Kallos, who helped co-found ERFA, said the group is made up of more than 2,000 people across 45 buildings in the area. The Council member said the rezoning effort is spurred by the fact that construction in his district is rampant and residents are seeing very little affordable housing created in the area.
“You can literally walk anywhere in my district and see one construction site from another construction site,” said Kallos, who told TRD that he wanted to step in to prevent “another 432 Park Avenue” from towering over the city. “People in my district are getting development fatigue.”
Race against time
During a July 2016 hearing, an attorney for Gamma commented on the pressing need to move forward with the property’s auction. He cited the rezoning initiative, saying that Gamma would need to demolish the existing apartment buildings on the site and lay a foundation with specific building plans if the project was to escape any zoning changes.
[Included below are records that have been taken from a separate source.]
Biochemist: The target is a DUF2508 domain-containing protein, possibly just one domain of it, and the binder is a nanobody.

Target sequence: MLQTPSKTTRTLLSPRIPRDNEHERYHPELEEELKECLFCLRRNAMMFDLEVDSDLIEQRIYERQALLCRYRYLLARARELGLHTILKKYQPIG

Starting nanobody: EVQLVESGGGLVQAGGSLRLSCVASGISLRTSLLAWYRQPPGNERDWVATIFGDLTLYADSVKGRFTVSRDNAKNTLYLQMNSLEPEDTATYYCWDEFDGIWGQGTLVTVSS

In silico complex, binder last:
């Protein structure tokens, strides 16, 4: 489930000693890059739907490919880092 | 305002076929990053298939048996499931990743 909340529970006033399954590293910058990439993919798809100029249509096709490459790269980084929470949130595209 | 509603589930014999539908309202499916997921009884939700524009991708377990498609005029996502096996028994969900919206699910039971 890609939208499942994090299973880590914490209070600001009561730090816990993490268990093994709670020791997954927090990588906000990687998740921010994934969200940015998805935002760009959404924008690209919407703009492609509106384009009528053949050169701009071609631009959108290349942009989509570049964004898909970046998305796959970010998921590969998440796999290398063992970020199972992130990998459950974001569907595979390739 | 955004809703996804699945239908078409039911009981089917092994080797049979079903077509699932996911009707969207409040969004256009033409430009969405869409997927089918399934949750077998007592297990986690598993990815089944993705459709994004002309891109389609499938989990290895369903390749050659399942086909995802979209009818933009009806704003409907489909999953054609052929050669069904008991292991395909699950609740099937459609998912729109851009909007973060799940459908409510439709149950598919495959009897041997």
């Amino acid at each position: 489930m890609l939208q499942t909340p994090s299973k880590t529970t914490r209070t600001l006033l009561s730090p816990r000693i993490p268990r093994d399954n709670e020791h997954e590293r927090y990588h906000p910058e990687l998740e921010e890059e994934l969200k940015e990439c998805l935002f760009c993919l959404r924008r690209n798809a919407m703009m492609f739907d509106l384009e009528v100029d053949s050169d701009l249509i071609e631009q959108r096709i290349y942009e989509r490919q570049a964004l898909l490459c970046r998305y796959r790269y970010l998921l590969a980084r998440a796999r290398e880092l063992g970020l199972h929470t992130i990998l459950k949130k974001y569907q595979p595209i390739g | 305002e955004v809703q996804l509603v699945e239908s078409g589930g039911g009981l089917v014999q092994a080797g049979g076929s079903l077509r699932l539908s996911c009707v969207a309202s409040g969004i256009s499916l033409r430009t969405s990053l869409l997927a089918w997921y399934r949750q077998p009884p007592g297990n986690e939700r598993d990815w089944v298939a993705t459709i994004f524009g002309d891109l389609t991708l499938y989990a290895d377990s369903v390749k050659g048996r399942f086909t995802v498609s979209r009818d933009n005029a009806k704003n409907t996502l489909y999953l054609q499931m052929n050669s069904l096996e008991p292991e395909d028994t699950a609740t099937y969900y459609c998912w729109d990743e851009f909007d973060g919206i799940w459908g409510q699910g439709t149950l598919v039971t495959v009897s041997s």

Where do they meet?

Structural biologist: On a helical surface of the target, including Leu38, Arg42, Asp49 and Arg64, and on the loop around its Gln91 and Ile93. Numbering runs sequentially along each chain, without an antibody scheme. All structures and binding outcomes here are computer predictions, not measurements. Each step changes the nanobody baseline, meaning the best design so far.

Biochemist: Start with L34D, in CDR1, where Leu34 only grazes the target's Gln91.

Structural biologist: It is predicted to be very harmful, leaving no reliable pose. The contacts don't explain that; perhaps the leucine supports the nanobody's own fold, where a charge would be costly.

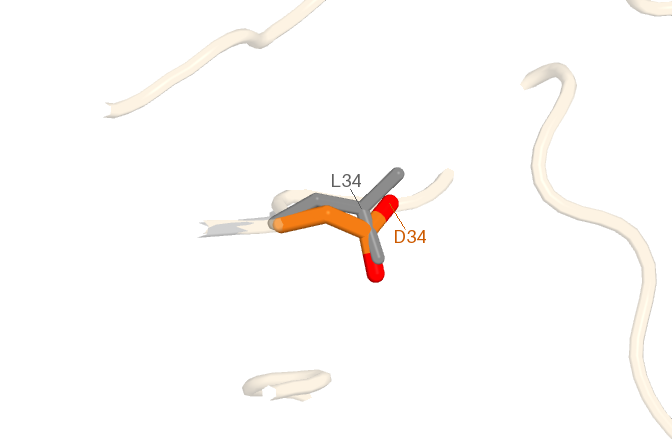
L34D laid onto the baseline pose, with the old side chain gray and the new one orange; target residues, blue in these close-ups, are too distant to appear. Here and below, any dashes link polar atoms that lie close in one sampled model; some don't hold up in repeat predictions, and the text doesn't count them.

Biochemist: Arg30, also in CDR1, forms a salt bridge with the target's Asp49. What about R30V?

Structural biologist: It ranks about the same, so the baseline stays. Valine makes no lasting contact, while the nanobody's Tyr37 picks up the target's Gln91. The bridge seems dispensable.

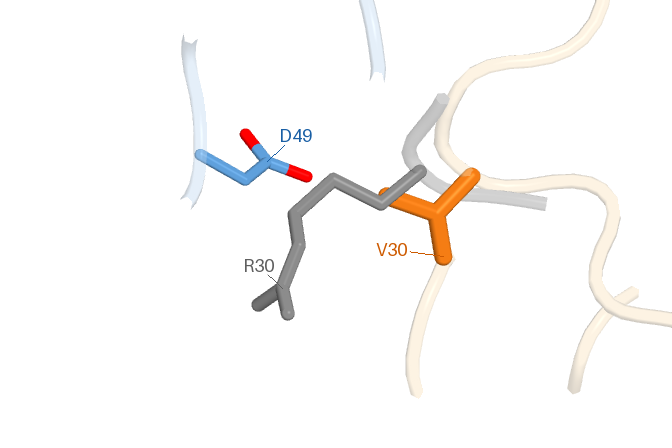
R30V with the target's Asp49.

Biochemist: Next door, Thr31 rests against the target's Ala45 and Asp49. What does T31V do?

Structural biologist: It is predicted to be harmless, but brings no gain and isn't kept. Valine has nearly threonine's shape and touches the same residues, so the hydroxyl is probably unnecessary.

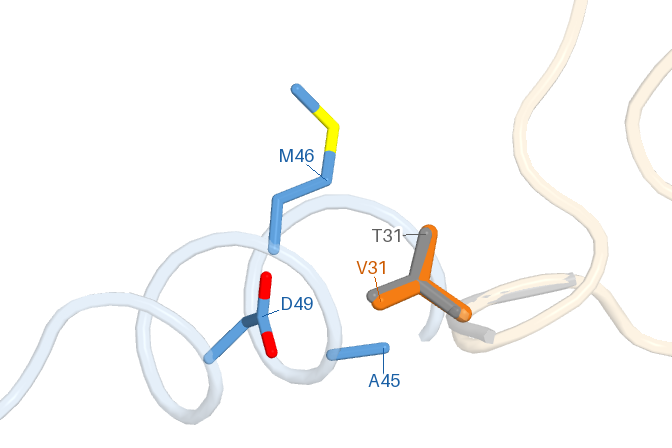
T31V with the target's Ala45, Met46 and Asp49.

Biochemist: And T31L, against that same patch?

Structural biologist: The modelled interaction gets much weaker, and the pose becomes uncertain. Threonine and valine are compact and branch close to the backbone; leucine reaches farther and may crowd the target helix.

“Time really is becoming — I don’t want to use ‘the enemy,’ but it’s a very adverse factor,” said Adam Rogoff of Kramer Levin Naftalis & Frankel, according to the hearing transcript. “People pay more money, one hopes, to live higher up. And if the community is successful in rezoning, then it means the building can’t be built as was intended and designed.”
A Cushman & Wakefield appraisal of the property in September 2015 found that it would be worth $1 billion once Beninati’s condo project was completed. Leading up to the bankruptcy auction, industry experts speculated that Gamma would pay up to $187 million for the development site. But the company ended up paying $89 million short of that for the site and the air rights.
“It’s a canary coughing in the coal mine solely for the development market,” David Schechtman of Meridian Capital Group, who co-brokered the sale to Gamma, told TRD at the time. “It’s the bellwether for high-end condo developments.”
Kalikow acknowledged that the softening luxury market is on the company’s radar but said he believes the uniqueness of having a waterfront tower on Manhattan’s East Side akin to those at the south end of Central Park will appeal to buyers. And though Gamma has limited experience with ground-up development, the firm has tapped Danish architect Thomas Juul-Hansen to design the tower and construction giant Lendlease to serve as its contractor. Still, Kalikow hasn’t completely ruled out the prospect of selling the development site.
“I’m a very practical commercial person,” he said. “The site’s not for sale. But if someone wants to pay a price that seems reasonable to us, I’m not going to say no. To me, everything is for sale at a price.”
Bob Knakal, chairman of New York investment sales at Cushman, said a ready-to-go foundation and approved design plans are major selling points for a development site. “It’s a huge plus,” Knakal said, noting that any new owners could close on the property and begin building immediately once that’s in place. “When you look at the cost of construction, the most uncertain part is the foundation. Once you start excavating, you don’t know what you’re going to find.”
Kalikow said that while he didn’t have an estimate for how much longer the foundation would take, his team is working fast and efficiently. Asked what Gamma would do if the rezoning were approved before the project’s foundation gets completed, he said that’s “not a contingency we’ve thought about at this point.”
Marcus & Millichap’s Anton pointed to that as another cause for concern. “If you are a developer, you want clarity, you want to know what the hell you can build,” he said. “If there’s the potential of the site being downzoned, how do you pay for it?”